Remember, IPSO are selling this as

A high-level international workshop convened by IPSO met at the University of Oxford earlier this year. It was the first inter-disciplinary international meeting of marine scientists of its kind and was designed to consider the cumulative impact of multiple stressors on the ocean, including warming, acidification, and overfishing.

I have excluded most of the above names on the basis that they are palpably not marine scientists. There are a few who may once have been such experts, but are not involved in research, but in issue-advocacy for a coalition of ENGOs — the International Union for Conservation of Nature.

There are 13 names remaining.

Jelle Bijma http://www.awi.de/People/show?jbijma seems to have a sufficiently solid scientific background, even if his research interests — Ocean Warming and Acidification; Proxy Development and Innovation; The Earth System on Long Time Scales — are ones we see too much confidence about in the broader debate.

Score: 13-1

Phil Tranthan also seems like a reasonable bet. http://www.antarctica.ac.uk/about_bas/contact/staff/profile/PhilTrathan/

Score: 13-2

It’s not clear what Prof.

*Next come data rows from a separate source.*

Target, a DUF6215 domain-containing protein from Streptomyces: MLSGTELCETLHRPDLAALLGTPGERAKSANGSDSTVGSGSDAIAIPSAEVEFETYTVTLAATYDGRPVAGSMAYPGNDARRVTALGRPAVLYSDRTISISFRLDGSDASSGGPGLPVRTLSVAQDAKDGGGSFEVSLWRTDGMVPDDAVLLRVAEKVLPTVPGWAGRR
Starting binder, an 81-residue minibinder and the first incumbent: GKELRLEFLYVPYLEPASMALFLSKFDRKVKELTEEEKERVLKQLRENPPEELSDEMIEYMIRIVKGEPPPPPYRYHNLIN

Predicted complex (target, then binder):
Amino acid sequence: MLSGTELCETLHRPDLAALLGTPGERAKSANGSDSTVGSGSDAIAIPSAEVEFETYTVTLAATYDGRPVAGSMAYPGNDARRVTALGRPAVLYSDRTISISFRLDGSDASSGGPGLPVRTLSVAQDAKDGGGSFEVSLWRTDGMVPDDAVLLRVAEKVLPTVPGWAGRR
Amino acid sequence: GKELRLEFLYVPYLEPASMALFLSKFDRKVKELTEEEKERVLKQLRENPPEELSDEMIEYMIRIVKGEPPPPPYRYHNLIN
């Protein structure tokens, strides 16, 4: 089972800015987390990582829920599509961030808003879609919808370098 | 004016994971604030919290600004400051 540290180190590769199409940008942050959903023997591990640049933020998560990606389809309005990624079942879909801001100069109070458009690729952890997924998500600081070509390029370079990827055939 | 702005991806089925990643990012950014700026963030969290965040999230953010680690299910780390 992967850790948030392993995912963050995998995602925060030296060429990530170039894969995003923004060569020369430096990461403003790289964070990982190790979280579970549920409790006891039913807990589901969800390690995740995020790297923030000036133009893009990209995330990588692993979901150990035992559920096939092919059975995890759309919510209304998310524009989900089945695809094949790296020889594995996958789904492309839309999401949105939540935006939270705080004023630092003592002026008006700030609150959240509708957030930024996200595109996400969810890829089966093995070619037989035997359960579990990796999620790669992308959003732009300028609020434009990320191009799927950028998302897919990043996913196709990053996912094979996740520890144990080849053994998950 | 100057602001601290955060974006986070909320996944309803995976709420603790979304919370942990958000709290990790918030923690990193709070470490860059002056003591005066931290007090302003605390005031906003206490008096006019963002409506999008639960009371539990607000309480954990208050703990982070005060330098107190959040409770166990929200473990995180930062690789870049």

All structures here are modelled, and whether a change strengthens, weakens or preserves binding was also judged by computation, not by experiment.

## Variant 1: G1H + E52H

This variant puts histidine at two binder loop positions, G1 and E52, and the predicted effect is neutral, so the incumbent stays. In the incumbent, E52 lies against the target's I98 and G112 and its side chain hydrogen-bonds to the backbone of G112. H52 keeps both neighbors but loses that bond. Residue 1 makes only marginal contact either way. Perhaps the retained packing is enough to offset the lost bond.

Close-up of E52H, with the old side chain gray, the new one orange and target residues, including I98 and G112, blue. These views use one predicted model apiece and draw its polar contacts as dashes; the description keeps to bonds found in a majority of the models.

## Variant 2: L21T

Tom Hutchinson does, or specialises in .But he works at the Centre for Environment, Fisheries & Aquaculture Science (CEFAS), a division of the UK Government’s  Department for Environment, Food and Rural Affairs (Defra). http://www.cefas.defra.gov.uk/about-us/our-purpose.aspx

Our work directly supports delivery of the aquatic-related aspects of Defra’s key priorities and strategic objectives. As an executive agency, we play a vital role in securing healthy marine and freshwater environments for everyone’s well-being, health and prosperity. This is achieved by providing evidence-based scientific advice, managing related data and information, conducting scientific research, and facilitating collaborative action through wide-ranging international relationships.

Score: 13-3

Which brings us to Ove Hoeghk-Guldberg, a professor and director of the Global Change Institute, University of Queensland.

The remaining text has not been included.